I can't comment on what Pfizer sees in the crystal ball. You just saw Merck acquire recent company, RNA interferon, where there are a whole bunch of major players with a broad set of intellectual properties in the other fields. So how pharmaceutical management thinks and how their research heads think and how they go after intellectual property or assets is a conundrum that we have seen over the years.

(OPERATOR INSTRUCTIONS). Eric Schmidt, Cowen & Co.

Thanks for taking the follow-up. Vijay, just one more question on the pandemic flu program. Historically you said this program moving forward would be reliant on government funding and can appreciate that you now have a new slug of money from an equity investor. But going forward, how much will be driven by government funding versus your own cash resources?

We haven't given formal projections, but let me first of all tell you that all the money leading up to the IND, meaning filing of the IND, are funded by the government right now.

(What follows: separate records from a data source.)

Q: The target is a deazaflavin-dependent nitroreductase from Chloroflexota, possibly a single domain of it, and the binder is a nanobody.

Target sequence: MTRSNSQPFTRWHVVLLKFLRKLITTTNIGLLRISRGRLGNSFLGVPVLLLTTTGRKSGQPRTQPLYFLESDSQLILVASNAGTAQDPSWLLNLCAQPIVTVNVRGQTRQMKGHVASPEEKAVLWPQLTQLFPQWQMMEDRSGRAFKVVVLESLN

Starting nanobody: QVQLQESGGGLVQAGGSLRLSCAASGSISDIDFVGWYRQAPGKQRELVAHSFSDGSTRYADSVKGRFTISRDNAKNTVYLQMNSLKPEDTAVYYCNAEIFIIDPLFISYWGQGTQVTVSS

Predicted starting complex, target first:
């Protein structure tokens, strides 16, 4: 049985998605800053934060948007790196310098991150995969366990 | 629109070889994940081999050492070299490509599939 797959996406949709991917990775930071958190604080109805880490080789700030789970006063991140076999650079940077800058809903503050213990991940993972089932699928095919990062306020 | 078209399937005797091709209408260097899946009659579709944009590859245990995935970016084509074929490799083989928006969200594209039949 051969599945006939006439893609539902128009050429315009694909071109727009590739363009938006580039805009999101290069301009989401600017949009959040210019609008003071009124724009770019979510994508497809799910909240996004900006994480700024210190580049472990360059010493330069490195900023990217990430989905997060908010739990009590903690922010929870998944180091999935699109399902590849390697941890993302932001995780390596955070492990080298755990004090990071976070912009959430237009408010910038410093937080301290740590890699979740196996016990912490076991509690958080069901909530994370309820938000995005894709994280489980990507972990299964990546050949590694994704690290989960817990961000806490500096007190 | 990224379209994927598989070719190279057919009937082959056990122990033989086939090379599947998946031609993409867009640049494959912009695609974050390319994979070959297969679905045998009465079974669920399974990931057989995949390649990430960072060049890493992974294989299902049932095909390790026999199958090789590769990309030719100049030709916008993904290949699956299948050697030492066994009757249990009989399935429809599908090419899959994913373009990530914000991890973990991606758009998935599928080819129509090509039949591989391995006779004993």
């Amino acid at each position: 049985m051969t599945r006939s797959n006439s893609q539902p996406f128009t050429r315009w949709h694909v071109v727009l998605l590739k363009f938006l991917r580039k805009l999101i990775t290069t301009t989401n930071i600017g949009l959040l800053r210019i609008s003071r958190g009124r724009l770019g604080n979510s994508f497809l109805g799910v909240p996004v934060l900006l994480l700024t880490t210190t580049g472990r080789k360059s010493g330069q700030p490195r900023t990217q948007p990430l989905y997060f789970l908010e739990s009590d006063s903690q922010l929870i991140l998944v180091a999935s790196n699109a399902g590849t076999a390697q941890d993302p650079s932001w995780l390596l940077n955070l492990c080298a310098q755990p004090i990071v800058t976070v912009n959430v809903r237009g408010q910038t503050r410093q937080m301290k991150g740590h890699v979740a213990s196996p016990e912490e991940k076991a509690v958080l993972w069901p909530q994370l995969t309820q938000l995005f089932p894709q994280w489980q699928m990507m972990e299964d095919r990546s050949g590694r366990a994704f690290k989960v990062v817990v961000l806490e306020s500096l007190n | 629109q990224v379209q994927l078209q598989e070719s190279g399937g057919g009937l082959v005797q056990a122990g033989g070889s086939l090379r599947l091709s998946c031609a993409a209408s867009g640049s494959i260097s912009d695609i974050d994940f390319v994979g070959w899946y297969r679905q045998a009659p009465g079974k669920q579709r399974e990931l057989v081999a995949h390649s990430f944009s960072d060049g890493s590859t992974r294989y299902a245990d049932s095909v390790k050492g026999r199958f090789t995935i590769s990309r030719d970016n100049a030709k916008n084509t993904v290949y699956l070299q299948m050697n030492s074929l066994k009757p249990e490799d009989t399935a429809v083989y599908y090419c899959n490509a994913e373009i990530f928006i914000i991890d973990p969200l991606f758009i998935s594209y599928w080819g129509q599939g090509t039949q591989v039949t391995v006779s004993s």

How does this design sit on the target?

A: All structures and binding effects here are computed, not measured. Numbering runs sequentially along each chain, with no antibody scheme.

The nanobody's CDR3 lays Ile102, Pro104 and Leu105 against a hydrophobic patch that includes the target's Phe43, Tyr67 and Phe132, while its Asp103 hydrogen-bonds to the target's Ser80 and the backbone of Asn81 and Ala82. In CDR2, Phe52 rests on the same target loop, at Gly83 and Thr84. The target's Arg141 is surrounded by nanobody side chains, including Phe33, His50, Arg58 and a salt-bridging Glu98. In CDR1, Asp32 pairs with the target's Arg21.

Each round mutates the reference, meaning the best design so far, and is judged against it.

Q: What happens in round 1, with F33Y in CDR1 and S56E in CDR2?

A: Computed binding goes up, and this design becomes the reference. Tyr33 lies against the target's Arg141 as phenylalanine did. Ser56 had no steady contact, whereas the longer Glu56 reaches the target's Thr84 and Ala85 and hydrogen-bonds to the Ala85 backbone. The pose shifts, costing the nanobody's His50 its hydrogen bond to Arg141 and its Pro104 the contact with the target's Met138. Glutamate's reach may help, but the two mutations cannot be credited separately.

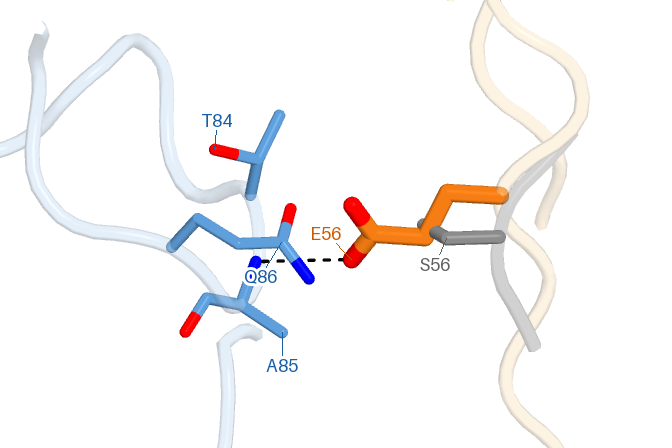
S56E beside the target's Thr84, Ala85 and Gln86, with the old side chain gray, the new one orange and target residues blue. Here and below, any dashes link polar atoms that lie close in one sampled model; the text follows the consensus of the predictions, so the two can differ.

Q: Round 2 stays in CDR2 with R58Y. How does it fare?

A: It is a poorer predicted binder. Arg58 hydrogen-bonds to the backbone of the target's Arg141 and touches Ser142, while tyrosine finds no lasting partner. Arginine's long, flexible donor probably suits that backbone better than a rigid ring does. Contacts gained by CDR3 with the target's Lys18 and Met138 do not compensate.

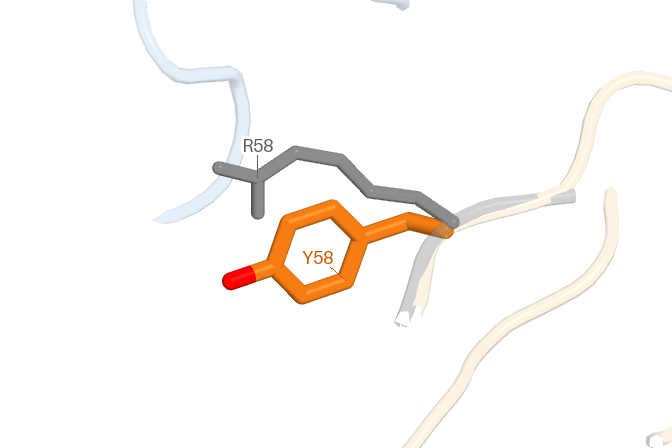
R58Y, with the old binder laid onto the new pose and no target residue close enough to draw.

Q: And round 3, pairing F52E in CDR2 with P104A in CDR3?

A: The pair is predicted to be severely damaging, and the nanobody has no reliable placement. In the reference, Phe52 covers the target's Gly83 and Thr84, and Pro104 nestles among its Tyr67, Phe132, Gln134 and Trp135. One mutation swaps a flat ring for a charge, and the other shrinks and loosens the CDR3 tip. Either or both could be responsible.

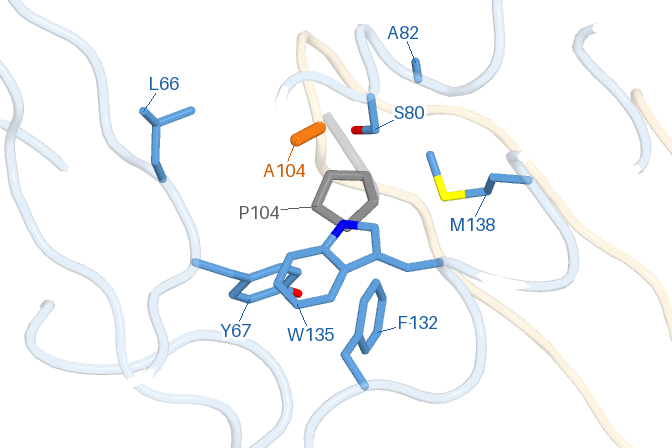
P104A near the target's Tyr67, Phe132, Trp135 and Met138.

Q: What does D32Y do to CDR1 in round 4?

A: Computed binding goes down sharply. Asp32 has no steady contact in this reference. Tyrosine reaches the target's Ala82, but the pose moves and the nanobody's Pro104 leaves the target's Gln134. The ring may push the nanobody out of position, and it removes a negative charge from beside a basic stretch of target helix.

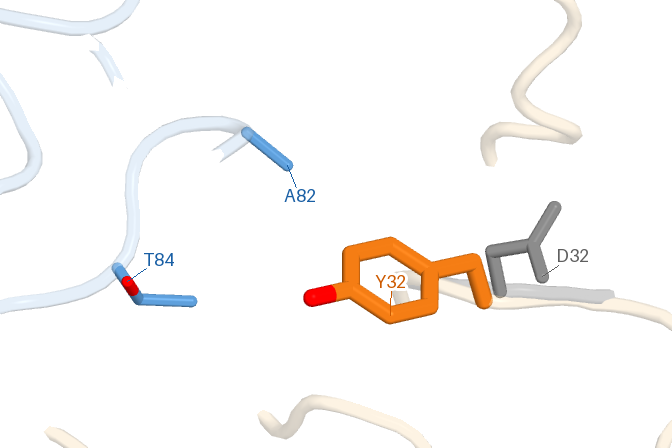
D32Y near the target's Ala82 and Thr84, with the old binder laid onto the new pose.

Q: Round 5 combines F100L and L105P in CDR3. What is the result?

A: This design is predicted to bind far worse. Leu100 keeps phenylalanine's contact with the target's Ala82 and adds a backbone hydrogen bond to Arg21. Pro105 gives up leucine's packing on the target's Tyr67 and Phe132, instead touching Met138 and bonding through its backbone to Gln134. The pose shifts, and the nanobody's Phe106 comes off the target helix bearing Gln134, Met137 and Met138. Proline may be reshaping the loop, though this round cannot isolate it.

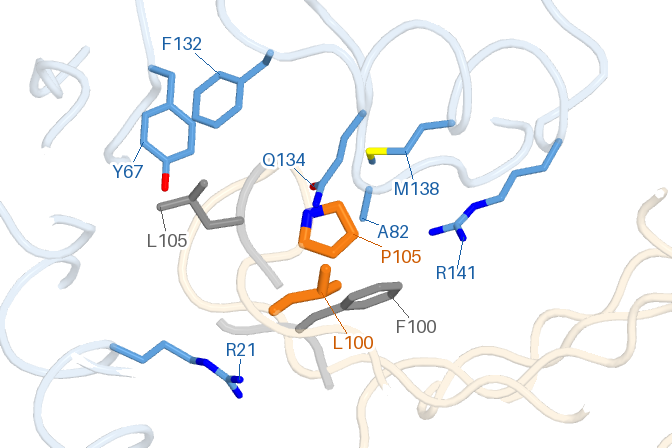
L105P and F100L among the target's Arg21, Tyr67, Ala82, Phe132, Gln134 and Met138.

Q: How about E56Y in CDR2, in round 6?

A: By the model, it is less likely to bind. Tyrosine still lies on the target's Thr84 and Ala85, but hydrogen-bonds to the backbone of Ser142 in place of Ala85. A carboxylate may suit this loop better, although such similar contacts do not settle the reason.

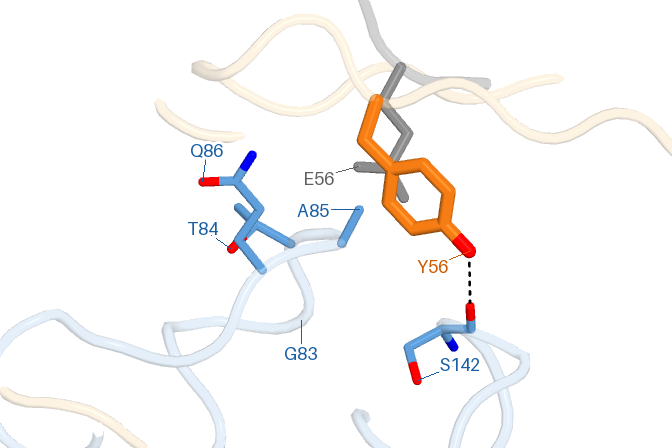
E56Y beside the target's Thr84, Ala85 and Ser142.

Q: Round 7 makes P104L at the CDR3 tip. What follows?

So all that we will be expecting to spend money in the first two trials in a few hundred patients, which should come out of a trial. So I don't expect it to be a lot amount of money. But as I have told you in my call that we are still actively seeking funding from the U.S. government and I don't think we have given up on it. It just takes time to get that funding. So the purpose of raising money from Temasek is that there was a delay in getting money because of their funding calendar. We didn't want to hold up starting this trial.

There appear to be no further questions. I would like to turn the conference back to Mr. Samant for any closing comments.

Thank you for joining us and we look forward to seeing you folks in the near future. If there are no other questions at this time, I will end the conference call.

This does conclude today's conference. We do thank you for your participation. You may disconnect at this time.